EXERCISE BRIEF:
Word for word, print each line of the listing below; pictures stay out.
________
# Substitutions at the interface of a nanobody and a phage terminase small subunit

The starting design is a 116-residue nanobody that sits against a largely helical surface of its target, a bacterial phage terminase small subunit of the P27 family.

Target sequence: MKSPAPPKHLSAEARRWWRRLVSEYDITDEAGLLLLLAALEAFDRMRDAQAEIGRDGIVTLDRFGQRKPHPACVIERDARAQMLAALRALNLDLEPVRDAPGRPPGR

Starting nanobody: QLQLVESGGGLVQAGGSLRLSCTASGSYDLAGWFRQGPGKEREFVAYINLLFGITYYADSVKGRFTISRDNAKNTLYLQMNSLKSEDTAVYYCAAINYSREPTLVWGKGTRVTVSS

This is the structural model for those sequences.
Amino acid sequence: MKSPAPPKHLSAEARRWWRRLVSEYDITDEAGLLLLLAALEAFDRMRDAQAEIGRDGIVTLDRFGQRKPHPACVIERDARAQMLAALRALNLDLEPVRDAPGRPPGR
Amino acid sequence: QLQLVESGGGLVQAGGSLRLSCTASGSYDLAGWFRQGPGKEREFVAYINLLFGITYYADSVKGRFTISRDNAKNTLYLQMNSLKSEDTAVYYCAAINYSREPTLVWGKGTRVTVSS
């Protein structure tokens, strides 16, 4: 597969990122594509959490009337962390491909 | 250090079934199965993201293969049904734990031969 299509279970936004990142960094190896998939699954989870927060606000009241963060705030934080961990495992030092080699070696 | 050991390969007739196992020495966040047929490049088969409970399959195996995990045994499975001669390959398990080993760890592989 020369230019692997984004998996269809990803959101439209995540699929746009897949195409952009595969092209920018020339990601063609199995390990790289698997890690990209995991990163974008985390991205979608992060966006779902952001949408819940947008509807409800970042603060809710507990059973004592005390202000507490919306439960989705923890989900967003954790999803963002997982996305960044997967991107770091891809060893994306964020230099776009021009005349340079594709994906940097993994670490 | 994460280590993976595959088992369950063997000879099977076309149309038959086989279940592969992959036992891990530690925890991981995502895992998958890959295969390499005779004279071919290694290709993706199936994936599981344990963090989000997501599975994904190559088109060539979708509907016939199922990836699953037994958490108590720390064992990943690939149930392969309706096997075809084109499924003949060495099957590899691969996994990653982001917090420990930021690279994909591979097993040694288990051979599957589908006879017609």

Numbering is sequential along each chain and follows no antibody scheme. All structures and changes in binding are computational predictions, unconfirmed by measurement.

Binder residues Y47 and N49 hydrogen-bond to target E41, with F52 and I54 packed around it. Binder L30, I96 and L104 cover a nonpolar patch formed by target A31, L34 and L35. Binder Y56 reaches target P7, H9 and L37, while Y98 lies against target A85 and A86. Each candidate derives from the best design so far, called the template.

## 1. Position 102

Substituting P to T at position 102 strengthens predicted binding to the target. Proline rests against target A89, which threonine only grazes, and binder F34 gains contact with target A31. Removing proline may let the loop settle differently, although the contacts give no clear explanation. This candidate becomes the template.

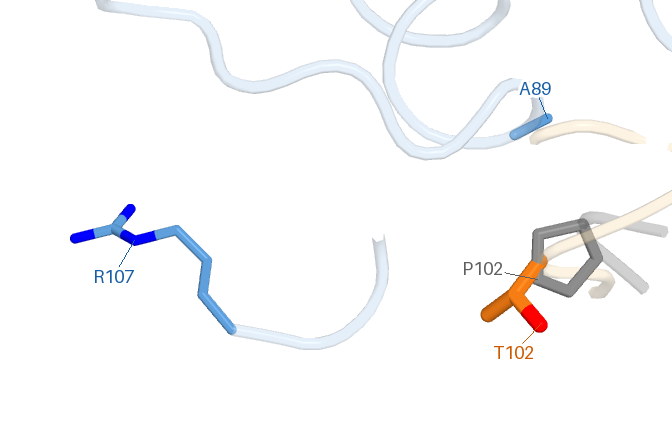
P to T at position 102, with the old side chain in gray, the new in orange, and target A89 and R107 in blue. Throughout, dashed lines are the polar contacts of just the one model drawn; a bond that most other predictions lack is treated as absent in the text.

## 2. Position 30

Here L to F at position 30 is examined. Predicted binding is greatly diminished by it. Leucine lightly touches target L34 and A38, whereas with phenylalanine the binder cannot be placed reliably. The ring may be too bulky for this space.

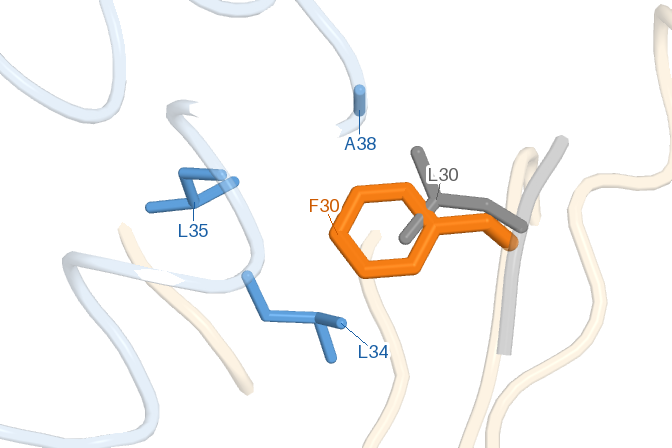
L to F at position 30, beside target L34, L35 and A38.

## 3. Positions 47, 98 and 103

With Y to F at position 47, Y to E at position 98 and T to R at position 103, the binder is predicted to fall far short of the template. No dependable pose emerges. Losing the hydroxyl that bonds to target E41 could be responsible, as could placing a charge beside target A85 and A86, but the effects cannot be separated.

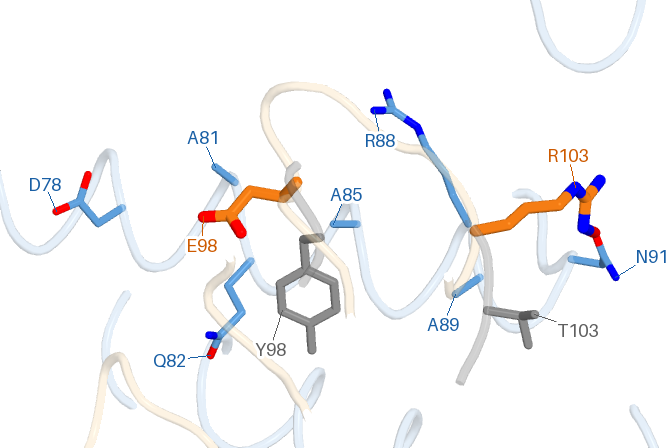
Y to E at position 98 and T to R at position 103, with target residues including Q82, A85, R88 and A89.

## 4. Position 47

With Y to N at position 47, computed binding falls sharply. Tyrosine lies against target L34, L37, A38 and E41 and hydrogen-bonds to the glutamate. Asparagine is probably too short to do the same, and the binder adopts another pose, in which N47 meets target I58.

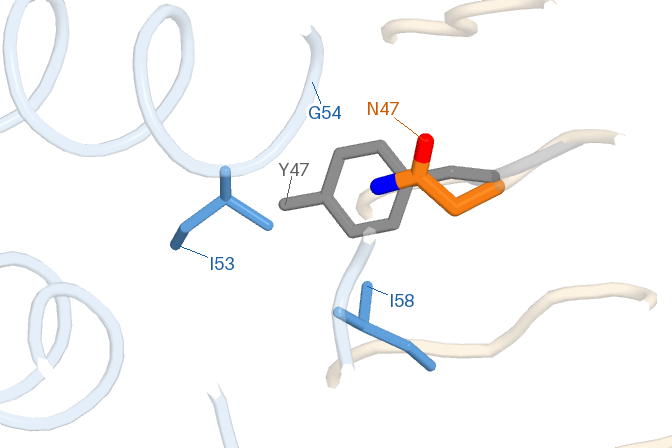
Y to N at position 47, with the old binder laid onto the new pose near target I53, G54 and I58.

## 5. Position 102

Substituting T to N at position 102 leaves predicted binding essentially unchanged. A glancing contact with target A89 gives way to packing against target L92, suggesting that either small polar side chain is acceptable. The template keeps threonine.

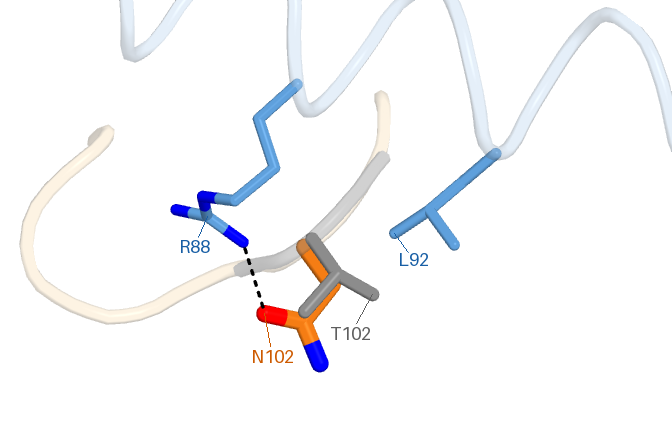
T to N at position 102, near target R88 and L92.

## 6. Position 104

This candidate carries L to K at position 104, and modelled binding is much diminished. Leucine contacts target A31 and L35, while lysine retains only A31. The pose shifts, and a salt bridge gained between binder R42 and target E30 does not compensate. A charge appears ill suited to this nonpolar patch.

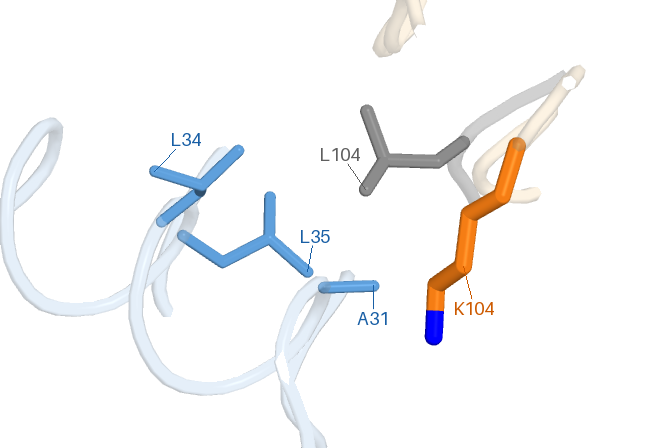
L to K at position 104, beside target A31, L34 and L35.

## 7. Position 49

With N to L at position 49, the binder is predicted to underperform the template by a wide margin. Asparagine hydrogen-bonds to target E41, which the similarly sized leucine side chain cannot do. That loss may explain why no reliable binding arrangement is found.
________
RESPONSE TO THIS EXERCISE:
# Substitutions at the interface of a nanobody and a phage terminase small subunit

The starting design is a 116-residue nanobody that sits against a largely helical surface of its target, a bacterial phage terminase small subunit of the P27 family.

Target sequence: MKSPAPPKHLSAEARRWWRRLVSEYDITDEAGLLLLLAALEAFDRMRDAQAEIGRDGIVTLDRFGQRKPHPACVIERDARAQMLAALRALNLDLEPVRDAPGRPPGR

Starting nanobody: QLQLVESGGGLVQAGGSLRLSCTASGSYDLAGWFRQGPGKEREFVAYINLLFGITYYADSVKGRFTISRDNAKNTLYLQMNSLKSEDTAVYYCAAINYSREPTLVWGKGTRVTVSS

This is the structural model for those sequences.
Amino acid sequence: MKSPAPPKHLSAEARRWWRRLVSEYDITDEAGLLLLLAALEAFDRMRDAQAEIGRDGIVTLDRFGQRKPHPACVIERDARAQMLAALRALNLDLEPVRDAPGRPPGR
Amino acid sequence: QLQLVESGGGLVQAGGSLRLSCTASGSYDLAGWFRQGPGKEREFVAYINLLFGITYYADSVKGRFTISRDNAKNTLYLQMNSLKSEDTAVYYCAAINYSREPTLVWGKGTRVTVSS
């Protein structure tokens, strides 16, 4: 597969990122594509959490009337962390491909 | 250090079934199965993201293969049904734990031969 299509279970936004990142960094190896998939699954989870927060606000009241963060705030934080961990495992030092080699070696 | 050991390969007739196992020495966040047929490049088969409970399959195996995990045994499975001669390959398990080993760890592989 020369230019692997984004998996269809990803959101439209995540699929746009897949195409952009595969092209920018020339990601063609199995390990790289698997890690990209995991990163974008985390991205979608992060966006779902952001949408819940947008509807409800970042603060809710507990059973004592005390202000507490919306439960989705923890989900967003954790999803963002997982996305960044997967991107770091891809060893994306964020230099776009021009005349340079594709994906940097993994670490 | 994460280590993976595959088992369950063997000879099977076309149309038959086989279940592969992959036992891990530690925890991981995502895992998958890959295969390499005779004279071919290694290709993706199936994936599981344990963090989000997501599975994904190559088109060539979708509907016939199922990836699953037994958490108590720390064992990943690939149930392969309706096997075809084109499924003949060495099957590899691969996994990653982001917090420990930021690279994909591979097993040694288990051979599957589908006879017609």

Numbering is sequential along each chain and follows no antibody scheme. All structures and changes in binding are computational predictions, unconfirmed by measurement.

Binder residues Y47 and N49 hydrogen-bond to target E41, with F52 and I54 packed around it. Binder L30, I96 and L104 cover a nonpolar patch formed by target A31, L34 and L35. Binder Y56 reaches target P7, H9 and L37, while Y98 lies against target A85 and A86. Each candidate derives from the best design so far, called the template.

## 1. Position 102

Substituting P to T at position 102 strengthens predicted binding to the target. Proline rests against target A89, which threonine only grazes, and binder F34 gains contact with target A31. Removing proline may let the loop settle differently, although the contacts give no clear explanation. This candidate becomes the template.

P to T at position 102, with the old side chain in gray, the new in orange, and target A89 and R107 in blue. Throughout, dashed lines are the polar contacts of just the one model drawn; a bond that most other predictions lack is treated as absent in the text.

## 2. Position 30

Here L to F at position 30 is examined. Predicted binding is greatly diminished by it. Leucine lightly touches target L34 and A38, whereas with phenylalanine the binder cannot be placed reliably. The ring may be too bulky for this space.

L to F at position 30, beside target L34, L35 and A38.

## 3. Positions 47, 98 and 103

With Y to F at position 47, Y to E at position 98 and T to R at position 103, the binder is predicted to fall far short of the template. No dependable pose emerges. Losing the hydroxyl that bonds to target E41 could be responsible, as could placing a charge beside target A85 and A86, but the effects cannot be separated.

Y to E at position 98 and T to R at position 103, with target residues including Q82, A85, R88 and A89.

## 4. Position 47

With Y to N at position 47, computed binding falls sharply. Tyrosine lies against target L34, L37, A38 and E41 and hydrogen-bonds to the glutamate. Asparagine is probably too short to do the same, and the binder adopts another pose, in which N47 meets target I58.

Y to N at position 47, with the old binder laid onto the new pose near target I53, G54 and I58.

## 5. Position 102

Substituting T to N at position 102 leaves predicted binding essentially unchanged. A glancing contact with target A89 gives way to packing against target L92, suggesting that either small polar side chain is acceptable. The template keeps threonine.

T to N at position 102, near target R88 and L92.

## 6. Position 104

This candidate carries L to K at position 104, and modelled binding is much diminished. Leucine contacts target A31 and L35, while lysine retains only A31. The pose shifts, and a salt bridge gained between binder R42 and target E30 does not compensate. A charge appears ill suited to this nonpolar patch.

L to K at position 104, beside target A31, L34 and L35.

## 7. Position 49

With N to L at position 49, the binder is predicted to underperform the template by a wide margin. Asparagine hydrogen-bonds to target E41, which the similarly sized leucine side chain cannot do. That loss may explain why no reliable binding arrangement is found.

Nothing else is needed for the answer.